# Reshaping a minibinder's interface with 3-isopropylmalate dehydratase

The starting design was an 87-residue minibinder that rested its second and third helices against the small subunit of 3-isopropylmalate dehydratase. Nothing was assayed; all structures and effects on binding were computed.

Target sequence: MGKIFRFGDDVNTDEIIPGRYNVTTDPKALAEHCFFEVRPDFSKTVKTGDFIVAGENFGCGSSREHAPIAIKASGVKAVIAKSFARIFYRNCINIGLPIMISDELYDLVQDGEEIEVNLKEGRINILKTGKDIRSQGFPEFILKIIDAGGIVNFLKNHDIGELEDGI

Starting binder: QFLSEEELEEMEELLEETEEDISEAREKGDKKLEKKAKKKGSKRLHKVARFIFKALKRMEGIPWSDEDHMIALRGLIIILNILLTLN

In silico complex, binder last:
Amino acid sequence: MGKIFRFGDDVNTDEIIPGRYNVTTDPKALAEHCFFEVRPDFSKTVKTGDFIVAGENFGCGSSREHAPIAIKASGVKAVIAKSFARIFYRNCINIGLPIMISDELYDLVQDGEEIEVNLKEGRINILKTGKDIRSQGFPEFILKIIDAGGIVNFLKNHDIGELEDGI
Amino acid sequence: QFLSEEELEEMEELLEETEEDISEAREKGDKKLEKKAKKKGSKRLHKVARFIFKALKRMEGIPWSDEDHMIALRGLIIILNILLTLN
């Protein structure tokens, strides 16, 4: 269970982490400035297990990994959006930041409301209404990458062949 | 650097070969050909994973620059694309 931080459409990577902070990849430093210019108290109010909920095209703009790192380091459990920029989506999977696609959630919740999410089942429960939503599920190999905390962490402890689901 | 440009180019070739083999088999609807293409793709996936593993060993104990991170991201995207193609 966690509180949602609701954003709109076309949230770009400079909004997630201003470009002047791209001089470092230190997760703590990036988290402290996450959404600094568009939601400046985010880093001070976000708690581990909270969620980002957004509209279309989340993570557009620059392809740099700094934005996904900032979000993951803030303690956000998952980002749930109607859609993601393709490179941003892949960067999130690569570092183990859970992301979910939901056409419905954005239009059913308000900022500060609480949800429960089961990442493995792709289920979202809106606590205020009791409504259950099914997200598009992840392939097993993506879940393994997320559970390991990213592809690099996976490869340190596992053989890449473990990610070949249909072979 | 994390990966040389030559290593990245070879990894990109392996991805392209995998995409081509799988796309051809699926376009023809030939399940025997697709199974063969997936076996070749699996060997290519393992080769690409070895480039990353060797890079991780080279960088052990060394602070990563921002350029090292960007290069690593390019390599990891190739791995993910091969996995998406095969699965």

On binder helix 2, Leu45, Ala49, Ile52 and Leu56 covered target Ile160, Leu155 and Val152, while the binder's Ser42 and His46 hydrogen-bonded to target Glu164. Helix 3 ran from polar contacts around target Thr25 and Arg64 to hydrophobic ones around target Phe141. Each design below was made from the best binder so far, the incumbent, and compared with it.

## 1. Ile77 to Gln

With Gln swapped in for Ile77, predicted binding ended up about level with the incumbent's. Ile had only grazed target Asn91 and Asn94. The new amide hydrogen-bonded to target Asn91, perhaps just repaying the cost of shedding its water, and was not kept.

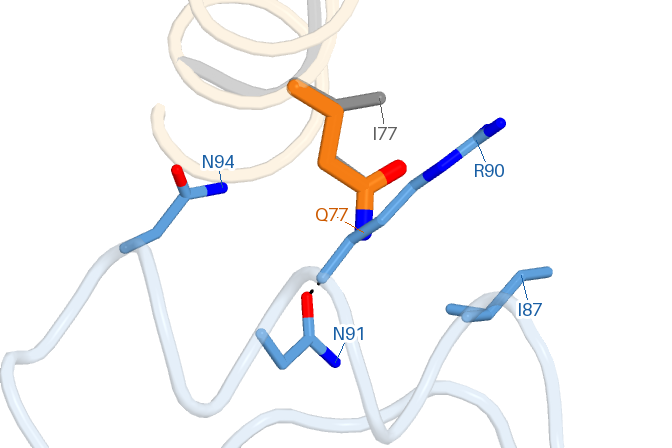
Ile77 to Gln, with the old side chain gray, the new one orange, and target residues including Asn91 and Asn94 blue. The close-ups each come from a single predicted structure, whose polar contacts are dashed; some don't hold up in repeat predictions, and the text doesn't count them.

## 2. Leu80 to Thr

Task requirements: Please copy all lines of the listing in which the string "isopropylmalate" occurs.

Exercise response:
# Reshaping a minibinder's interface with 3-isopropylmalate dehydratase
The starting design was an 87-residue minibinder that rested its second and third helices against the small subunit of 3-isopropylmalate dehydratase. Nothing was assayed; all structures and effects on binding were computed.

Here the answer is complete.